父亲走后不久,满洲省委也遭到毁灭性破坏。成败判明是非。

令人庆幸的是,刘少奇打下的基础没有白费。1931年九一八事变后,东北抗联建立,正好杨靖宇、赵尚志都用上了,事实证明他的判断正确,工作卓有成效,为我党领导的抗联在艰苦卓绝中坚持斗争、发展力量,做出可贵的人才储备和战略预置。“十四年抗日战争”,离不开我党早期在顺直与满洲的斗争。刘少奇的远见卓识,突显出难能可贵;他的领导实践,已成为历史贡献。

国破山河在,万里眼中明。父亲的所见所为,正契合时机、切合实际,不亦国防乎?不为军事乎?红区和白区的正确与错误,就是在这样的对比中体现出来,经实践检验出来的。

刘少奇被调回上海忙碌工作三个月后,又作为中国工会代表团团长赶赴莫斯科,参加赤色职工国际代表大会,并被选为执行局委员留会工作。父亲因提出利用合法工会(当时被贬称为“黄色工会”)“来进行我们的工作,广交朋友,争取……下层工人群众”的正确主张,被戴上“右倾机会主义”政治帽子。

此时的国内,正值“立三左倾冒险主义”登峰造极,要“通过一省或几省暴动夺取全国政权”。三个多月后,李立三被批判,但“左”倾路线没有纠正。正是刘少奇坚持反对李立三的“高潮论”与“调和主义”,被斥为“老右”。也恰恰因此,证明刘果然不谬,非“立三宗派”中人。

那时,党急需经验丰富的老同志(曾称刘为“工作过多年”,“最老的一个同志”)工作,鉴于顺直、满洲两省委的兴衰成败,实际上证明了刘少奇的主张正确,中央又任命他为中共江苏省委书记。然而,还是赤色职工国际牌子大,不放人。父亲就戴着“帽子”,襟怀坦荡,努力工作,坚持抗争。

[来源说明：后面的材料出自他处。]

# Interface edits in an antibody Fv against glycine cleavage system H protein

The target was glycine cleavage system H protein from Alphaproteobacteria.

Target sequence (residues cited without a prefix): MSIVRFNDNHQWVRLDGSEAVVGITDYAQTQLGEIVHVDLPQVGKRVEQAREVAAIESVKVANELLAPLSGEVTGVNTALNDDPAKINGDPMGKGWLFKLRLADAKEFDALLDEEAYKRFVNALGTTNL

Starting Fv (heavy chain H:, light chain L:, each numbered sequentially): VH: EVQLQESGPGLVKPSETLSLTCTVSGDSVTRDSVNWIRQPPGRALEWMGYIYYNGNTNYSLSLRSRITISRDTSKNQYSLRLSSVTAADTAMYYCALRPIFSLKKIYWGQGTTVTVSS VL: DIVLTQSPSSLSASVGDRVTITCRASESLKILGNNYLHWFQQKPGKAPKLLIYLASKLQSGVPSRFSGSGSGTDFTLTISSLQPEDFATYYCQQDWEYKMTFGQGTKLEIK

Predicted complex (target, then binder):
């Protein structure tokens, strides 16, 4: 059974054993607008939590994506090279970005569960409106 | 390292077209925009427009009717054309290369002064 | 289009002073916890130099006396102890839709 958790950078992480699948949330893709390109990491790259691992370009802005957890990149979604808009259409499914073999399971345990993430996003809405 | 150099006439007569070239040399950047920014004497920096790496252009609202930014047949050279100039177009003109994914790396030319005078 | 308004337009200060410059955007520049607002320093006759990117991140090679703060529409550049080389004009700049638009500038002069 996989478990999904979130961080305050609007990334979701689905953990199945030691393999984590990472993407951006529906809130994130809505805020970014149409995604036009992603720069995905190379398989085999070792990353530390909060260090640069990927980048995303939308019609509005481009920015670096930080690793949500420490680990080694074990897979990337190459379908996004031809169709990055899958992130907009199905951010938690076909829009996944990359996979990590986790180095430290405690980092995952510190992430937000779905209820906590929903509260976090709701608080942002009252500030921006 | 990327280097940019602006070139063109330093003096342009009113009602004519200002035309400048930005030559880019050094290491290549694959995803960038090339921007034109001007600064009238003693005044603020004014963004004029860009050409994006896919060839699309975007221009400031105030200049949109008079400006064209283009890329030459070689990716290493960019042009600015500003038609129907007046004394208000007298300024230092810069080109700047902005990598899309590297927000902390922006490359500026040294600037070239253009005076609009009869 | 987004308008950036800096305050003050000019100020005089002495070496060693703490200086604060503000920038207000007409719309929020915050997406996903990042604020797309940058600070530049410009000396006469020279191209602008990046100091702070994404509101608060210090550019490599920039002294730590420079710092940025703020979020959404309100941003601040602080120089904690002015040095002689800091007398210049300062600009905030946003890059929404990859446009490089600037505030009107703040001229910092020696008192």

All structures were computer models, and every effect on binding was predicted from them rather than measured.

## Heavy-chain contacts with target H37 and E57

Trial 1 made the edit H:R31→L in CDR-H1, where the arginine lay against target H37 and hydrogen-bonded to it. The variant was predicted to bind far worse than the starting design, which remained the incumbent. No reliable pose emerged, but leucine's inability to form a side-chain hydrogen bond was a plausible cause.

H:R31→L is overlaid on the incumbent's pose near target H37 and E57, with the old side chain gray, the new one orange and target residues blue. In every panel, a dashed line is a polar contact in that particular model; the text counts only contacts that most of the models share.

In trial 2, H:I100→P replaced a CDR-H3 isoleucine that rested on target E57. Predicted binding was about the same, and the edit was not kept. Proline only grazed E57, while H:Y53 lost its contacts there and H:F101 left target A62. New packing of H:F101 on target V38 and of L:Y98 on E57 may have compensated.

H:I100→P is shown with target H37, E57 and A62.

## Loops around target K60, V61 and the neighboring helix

刘少奇与李立三在莫斯科再次相处共事。父亲刚到安源时,同为中共湘区执委委员,受立三叔叔领导半年左右。以后的革命运动中,李立三在中央领导,他们多有合作,常有争论,坚持己见,熟悉而又独立。此时,刘当“老右”屡屡挨批,李因“极左”被撤职送学。不知道老伙伴能否吵个明白。我揣摩,或许都心知肚明,“眉间心上,无计相回避”。我只知道,老哥俩还挺融洽。新中国建立后,关于工会问题有场争论,刘、李两位最老的工人领袖观点一致,这是后话了。总之,他们不徇私情,不计私怨,保持友好。“文革”无端,蒙难同归——“永结无情游,相期邈云汉”。

在1931年1月召开的党的六届四中全会上,王明胡乱批判、否定一切,由共产国际代表米夫主持改组党中央。估计正因为在红区、白区的“右倾”与“反潮流(反对冒险主义主流)”,未参会的毛泽东(37岁)和刘少奇(32岁)同时当选为政治局候补委员。

令人痛心疾首的是,之后的历史却搬演了更“左”的、更惨烈的大悲剧!否极泰来,血腥的炼狱反而造就出更雄壮、更辉煌的大事业!